Stored entries:

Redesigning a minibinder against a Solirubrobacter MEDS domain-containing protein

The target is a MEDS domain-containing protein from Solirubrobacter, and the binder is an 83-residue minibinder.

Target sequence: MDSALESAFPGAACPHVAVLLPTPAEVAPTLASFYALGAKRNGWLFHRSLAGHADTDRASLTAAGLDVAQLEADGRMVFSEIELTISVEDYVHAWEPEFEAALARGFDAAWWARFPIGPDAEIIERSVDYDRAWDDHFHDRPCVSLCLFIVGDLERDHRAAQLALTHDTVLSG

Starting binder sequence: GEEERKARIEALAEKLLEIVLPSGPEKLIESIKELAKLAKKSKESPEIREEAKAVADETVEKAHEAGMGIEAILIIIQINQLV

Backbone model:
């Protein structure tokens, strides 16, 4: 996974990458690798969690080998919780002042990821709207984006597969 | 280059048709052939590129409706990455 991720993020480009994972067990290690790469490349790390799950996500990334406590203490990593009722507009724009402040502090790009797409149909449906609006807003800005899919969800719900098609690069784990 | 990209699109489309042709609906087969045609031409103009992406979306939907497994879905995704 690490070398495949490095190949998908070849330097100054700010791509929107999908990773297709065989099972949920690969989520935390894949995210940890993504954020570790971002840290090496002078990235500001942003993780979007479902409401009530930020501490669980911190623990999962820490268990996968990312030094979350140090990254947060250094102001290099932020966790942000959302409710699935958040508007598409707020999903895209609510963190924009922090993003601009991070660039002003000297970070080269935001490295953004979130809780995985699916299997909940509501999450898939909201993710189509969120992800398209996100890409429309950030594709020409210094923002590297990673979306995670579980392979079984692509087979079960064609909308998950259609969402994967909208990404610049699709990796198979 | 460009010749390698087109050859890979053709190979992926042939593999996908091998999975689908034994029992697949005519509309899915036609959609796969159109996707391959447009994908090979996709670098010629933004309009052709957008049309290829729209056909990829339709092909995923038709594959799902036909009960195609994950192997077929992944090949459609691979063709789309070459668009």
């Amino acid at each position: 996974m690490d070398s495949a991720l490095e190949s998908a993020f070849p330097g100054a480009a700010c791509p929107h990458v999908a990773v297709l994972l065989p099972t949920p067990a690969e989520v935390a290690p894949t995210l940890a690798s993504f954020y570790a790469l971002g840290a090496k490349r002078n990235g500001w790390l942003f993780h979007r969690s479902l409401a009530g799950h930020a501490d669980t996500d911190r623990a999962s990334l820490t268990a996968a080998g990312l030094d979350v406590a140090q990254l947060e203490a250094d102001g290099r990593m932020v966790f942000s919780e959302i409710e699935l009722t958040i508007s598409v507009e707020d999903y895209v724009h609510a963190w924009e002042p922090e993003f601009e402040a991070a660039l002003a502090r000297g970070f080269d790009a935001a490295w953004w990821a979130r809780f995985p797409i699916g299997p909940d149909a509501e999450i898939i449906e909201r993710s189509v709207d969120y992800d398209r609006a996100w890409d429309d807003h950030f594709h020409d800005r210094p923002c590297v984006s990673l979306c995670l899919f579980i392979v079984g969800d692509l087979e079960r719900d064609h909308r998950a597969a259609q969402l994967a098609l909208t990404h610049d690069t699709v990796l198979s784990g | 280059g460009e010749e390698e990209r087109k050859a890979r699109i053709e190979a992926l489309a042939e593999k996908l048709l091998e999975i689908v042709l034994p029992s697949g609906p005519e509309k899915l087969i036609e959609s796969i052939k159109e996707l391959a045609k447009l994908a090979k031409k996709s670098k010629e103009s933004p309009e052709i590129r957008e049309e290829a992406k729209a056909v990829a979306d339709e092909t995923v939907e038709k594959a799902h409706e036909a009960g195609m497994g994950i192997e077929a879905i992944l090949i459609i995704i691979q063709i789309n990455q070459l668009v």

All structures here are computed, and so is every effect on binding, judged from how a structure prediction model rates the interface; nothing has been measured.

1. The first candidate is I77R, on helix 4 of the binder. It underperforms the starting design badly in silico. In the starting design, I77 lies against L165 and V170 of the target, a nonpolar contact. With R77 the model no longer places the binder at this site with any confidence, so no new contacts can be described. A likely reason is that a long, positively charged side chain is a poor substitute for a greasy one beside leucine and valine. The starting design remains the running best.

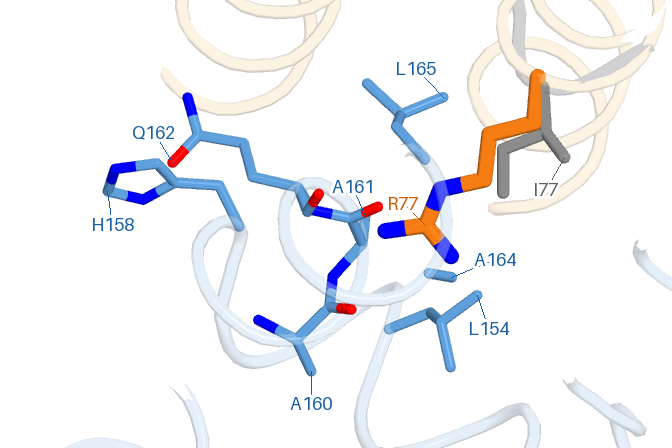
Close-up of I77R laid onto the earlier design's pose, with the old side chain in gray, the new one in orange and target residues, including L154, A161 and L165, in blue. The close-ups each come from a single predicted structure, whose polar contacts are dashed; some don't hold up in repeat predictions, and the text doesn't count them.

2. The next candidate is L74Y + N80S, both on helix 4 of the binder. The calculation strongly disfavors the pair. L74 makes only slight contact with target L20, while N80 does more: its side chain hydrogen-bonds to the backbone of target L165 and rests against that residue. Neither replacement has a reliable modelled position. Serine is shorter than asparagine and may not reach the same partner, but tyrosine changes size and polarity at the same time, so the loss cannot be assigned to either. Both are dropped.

==

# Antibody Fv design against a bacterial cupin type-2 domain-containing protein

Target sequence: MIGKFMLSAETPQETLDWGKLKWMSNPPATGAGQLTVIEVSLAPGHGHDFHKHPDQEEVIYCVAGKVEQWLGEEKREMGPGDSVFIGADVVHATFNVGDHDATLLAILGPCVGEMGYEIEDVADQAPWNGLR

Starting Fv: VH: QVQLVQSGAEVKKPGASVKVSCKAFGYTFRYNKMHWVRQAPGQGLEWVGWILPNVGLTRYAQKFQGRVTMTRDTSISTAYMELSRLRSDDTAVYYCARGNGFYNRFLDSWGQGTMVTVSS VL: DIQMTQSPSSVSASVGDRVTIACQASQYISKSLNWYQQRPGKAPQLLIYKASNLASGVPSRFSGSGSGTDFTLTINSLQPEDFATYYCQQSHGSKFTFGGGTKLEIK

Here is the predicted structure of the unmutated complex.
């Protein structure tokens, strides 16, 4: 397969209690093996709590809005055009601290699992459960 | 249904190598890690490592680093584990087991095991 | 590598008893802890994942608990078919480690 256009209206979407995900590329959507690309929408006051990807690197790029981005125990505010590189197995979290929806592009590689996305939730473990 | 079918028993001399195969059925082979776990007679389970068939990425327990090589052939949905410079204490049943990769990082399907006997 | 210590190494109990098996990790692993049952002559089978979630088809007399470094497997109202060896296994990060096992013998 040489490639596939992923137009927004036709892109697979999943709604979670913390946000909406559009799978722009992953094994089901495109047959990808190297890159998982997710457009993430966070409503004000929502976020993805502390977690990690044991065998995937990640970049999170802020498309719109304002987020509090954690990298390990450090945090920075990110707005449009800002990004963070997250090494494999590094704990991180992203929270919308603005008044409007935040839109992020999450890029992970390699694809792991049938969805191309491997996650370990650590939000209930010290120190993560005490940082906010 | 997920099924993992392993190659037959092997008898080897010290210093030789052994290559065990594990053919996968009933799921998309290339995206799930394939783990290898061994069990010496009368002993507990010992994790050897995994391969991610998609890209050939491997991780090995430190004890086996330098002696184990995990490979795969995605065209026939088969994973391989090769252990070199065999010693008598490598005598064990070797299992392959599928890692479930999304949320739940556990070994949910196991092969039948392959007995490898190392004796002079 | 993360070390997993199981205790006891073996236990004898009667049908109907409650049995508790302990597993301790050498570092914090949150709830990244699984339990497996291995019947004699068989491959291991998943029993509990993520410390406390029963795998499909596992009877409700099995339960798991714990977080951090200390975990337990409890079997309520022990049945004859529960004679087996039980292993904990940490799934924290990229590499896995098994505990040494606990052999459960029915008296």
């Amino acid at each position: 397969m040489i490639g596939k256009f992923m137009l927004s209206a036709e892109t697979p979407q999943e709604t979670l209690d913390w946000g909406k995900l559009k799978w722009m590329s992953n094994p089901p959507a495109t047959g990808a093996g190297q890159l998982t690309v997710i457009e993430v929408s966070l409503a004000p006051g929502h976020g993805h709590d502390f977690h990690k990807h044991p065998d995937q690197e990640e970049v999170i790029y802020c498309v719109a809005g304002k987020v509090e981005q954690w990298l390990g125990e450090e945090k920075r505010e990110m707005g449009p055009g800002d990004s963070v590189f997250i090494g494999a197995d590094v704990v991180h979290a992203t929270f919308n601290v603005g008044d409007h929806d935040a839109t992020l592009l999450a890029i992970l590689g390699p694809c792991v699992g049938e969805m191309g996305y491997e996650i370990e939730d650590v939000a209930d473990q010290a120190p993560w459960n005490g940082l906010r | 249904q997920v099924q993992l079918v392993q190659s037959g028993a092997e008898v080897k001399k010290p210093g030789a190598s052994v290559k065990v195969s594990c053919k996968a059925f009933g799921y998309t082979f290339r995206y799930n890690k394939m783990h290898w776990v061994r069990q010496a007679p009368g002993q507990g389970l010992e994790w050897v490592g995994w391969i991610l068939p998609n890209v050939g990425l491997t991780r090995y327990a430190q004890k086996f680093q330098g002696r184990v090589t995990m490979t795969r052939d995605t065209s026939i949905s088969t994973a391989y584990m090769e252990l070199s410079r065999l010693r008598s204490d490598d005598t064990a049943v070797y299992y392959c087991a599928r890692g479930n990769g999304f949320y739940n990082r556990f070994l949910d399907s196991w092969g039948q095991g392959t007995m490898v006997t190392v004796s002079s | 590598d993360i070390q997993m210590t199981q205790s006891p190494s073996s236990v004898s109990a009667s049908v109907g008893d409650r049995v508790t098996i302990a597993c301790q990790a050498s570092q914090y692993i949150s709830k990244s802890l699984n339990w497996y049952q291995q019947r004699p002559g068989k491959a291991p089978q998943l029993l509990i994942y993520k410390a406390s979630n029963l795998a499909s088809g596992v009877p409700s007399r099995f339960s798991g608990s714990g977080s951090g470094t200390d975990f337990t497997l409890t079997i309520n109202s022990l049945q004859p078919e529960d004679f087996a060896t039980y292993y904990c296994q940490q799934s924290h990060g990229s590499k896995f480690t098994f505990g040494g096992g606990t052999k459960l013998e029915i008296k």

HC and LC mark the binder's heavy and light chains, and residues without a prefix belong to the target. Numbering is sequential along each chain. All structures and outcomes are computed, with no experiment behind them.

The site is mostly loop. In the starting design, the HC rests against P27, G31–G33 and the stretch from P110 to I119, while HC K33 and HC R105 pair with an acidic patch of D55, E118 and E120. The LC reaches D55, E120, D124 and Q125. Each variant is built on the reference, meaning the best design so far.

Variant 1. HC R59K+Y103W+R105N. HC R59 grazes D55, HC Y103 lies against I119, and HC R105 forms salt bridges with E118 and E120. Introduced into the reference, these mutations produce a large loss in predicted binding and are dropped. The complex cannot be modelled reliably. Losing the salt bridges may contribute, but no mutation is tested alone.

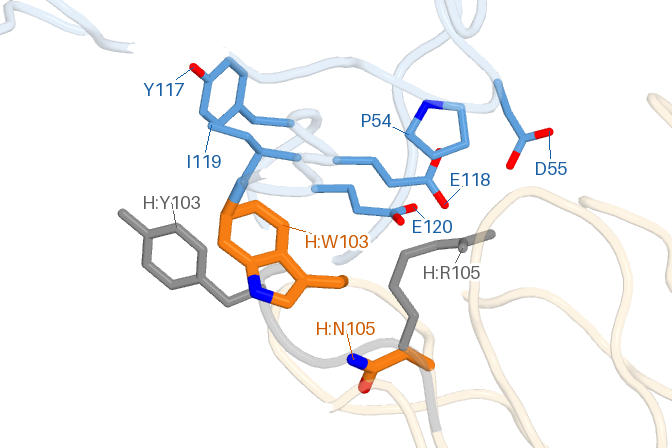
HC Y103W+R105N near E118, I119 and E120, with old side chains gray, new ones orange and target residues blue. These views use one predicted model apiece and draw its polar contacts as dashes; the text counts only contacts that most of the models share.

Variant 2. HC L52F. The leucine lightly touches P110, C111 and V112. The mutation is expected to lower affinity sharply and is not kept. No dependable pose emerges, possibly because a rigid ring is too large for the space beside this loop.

▶ DESCRIPTION OF THE TASK: For each line above that contains the word "cannot", give the line as it is written.

▶ YOUR RESPONSE:
2. The next candidate is L74Y + N80S, both on helix 4 of the binder. The calculation strongly disfavors the pair. L74 makes only slight contact with target L20, while N80 does more: its side chain hydrogen-bonds to the backbone of target L165 and rests against that residue. Neither replacement has a reliable modelled position. Serine is shorter than asparagine and may not reach the same partner, but tyrosine changes size and polarity at the same time, so the loss cannot be assigned to either. Both are dropped.
Variant 1. HC R59K+Y103W+R105N. HC R59 grazes D55, HC Y103 lies against I119, and HC R105 forms salt bridges with E118 and E120. Introduced into the reference, these mutations produce a large loss in predicted binding and are dropped. The complex cannot be modelled reliably. Losing the salt bridges may contribute, but no mutation is tested alone.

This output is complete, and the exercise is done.